Once in place, pre-drilled relief wells all but guarantee that the containment of any spill or leak can be done in a matter of weeks, if not days. That would prevent the massive spills caused by months of delay waiting for relief wells to be drilled after the fact.
The cost of this safety measure is negligible relative to the costs of the rigs and wells themselves. Yet this direct method of preventing catastrophic damage was never discussed during the congressional safety hearings on the BP incident, and Lautenberg’s bill never made it to the floor.
One can only wonder by whom and for what reason this obvious solution set to well safety has been left out of these discussions.
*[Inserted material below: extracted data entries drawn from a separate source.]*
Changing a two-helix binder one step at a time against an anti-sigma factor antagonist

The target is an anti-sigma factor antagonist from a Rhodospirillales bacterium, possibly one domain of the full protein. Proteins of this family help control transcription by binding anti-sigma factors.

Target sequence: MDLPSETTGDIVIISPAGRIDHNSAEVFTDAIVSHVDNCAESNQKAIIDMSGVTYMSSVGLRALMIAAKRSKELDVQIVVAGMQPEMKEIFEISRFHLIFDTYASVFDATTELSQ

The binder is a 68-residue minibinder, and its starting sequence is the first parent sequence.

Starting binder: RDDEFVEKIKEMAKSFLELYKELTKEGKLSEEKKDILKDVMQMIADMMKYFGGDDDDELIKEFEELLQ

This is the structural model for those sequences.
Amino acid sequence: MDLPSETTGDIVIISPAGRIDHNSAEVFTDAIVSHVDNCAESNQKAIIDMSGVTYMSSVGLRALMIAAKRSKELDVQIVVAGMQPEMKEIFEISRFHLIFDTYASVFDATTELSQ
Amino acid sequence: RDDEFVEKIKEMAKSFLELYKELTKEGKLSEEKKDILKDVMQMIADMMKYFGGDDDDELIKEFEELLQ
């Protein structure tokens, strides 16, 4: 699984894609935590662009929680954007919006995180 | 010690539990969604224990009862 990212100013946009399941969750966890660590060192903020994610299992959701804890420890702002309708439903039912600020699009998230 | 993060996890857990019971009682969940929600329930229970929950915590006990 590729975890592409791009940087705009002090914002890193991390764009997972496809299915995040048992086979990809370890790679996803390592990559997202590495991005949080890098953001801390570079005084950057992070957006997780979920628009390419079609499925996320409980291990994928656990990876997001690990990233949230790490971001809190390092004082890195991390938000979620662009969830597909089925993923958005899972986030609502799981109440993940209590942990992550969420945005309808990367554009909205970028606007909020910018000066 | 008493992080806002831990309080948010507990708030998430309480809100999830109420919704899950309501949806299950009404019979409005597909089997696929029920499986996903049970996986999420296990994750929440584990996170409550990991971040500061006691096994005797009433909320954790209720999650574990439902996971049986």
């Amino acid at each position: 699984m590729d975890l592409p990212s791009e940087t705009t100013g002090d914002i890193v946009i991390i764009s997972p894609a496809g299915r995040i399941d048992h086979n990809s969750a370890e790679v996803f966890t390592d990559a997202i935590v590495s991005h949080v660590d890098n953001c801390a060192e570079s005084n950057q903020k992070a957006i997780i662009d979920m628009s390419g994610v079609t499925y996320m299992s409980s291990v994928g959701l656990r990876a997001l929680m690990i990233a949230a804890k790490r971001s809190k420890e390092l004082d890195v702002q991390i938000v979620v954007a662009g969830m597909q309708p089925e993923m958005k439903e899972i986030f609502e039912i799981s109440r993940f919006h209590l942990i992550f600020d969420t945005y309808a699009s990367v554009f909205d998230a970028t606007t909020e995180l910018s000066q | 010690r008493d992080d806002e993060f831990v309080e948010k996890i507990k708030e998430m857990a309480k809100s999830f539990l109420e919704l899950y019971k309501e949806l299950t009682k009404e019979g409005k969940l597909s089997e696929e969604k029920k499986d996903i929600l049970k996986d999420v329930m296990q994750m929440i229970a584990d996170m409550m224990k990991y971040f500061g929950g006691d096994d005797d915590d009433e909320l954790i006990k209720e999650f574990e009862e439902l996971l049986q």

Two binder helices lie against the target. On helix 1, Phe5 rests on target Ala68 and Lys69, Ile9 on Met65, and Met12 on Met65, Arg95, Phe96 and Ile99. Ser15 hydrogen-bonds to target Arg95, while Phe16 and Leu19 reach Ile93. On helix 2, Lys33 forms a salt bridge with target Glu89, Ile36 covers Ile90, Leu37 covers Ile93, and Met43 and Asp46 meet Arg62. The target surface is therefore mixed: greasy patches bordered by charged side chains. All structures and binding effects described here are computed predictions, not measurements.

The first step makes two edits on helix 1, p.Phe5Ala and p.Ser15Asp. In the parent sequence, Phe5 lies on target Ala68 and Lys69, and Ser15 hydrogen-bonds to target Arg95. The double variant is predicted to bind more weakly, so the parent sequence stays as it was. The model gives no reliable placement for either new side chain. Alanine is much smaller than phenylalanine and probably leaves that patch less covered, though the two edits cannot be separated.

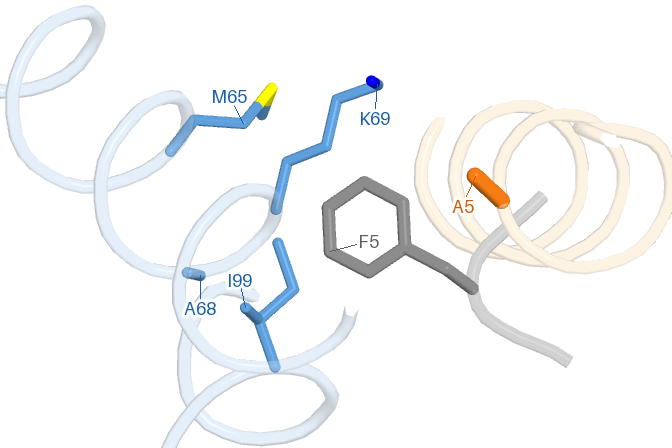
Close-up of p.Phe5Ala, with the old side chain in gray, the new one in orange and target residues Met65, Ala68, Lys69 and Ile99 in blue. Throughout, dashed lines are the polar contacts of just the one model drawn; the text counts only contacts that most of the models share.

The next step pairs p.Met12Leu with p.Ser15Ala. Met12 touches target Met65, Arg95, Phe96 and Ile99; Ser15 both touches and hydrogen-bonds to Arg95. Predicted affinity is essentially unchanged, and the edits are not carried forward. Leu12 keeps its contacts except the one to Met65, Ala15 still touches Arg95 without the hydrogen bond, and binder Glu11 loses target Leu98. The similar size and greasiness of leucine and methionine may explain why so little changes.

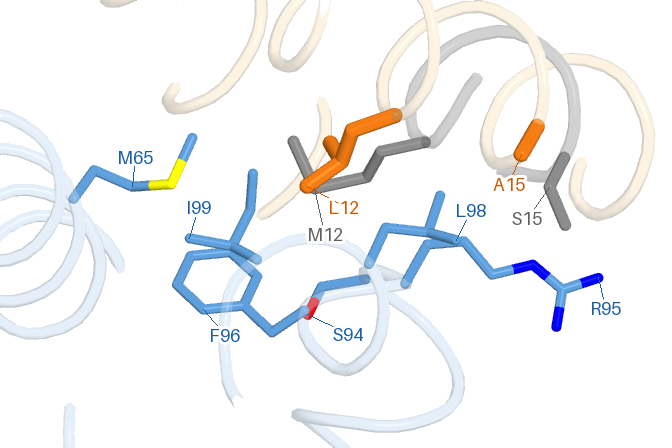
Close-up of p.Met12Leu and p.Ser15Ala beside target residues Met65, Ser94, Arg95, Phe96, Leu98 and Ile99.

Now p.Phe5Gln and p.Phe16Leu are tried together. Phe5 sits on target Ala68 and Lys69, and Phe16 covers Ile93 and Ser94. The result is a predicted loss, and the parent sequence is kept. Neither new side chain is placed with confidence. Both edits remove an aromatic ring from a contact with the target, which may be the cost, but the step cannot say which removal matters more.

Once again, it appears the oil and gas industries are putting profits ahead of public safety and the environment.
Red Slider, Sacramento
Alejo shows economic illiteracy
Re “Wage hike will lift families, won’t cost jobs” (Viewpoints, Dec. 30): My first job was making $3.35 per hour at a small mom-and-pop Greek gyros stand at a shopping mall. Within a couple of months, they liked my work, and gave me a raise of 10 cents.
I worked my way up to $3.75 about a year later when I left for college. I had no special skills when they hired me, but did have a willingness to work, and although it was a tiring and greasy job, it gave me experience.
Other jobs included pizza delivery for Domino’s and working in the college cafeteria and at Subway, so that in graduate school, I was able to land a job as assistant manager for a small pizza chain, which included health benefits.
The bottom line was, I was able to work my way up so that I could move beyond minimum wage.
This is why those jobs are there – to give experience, not to be a way of life. I wonder why Assemblyman Luis Alejo’s mother-in-law worked for 20 years at one minimum-wage job and eight years at another for only 10 cents more.
During that time, did she not gain any skills to go after something better? If you work hard and are well-liked, there are options, and those should go beyond waiting for the government to take care of you.
Employers have only two choices when the government hikes the minimum wage: raise prices or hire fewer employees. Both of these options hurt the poor that Assemblyman Alejo claims to care about.
Jeff Randall, Antelope
Milk does bodies harm
Re “Greener cows can cut carbon emissions at dairies” (Viewpoints, Dec. 30): Making dairy operations greener by installing methane digesters overlooks three inconvenient facts about dairy products.
Dairy products can increase risk of breast, prostate and ovarian cancer. Production of dairy products is water-intensive. And, as the article observes, methane is an environmentally harmful byproduct.
Don’t buy dairy and protect yourself, your family, and the environment.
Ken Newman, Sacramento
Refuse vasectomies too?
Re “Birth-control surgery refused; ACLU sues” (Page 4A, Dec. 30): Thank you for informing us that some of our own local hospitals here in California are refusing to do basic tubal ligations for women who choose to have them. Incredible, in 2015 in California.
If certain religious individuals and organizations believe they have the right to control women’s health, I wonder if they also refuse to do vasectomies for men who want them, since those also contribute to missed opportunities to procreate.
Do these people know the dangers and difficulties of being pregnant, not to mention individual choice and common sense?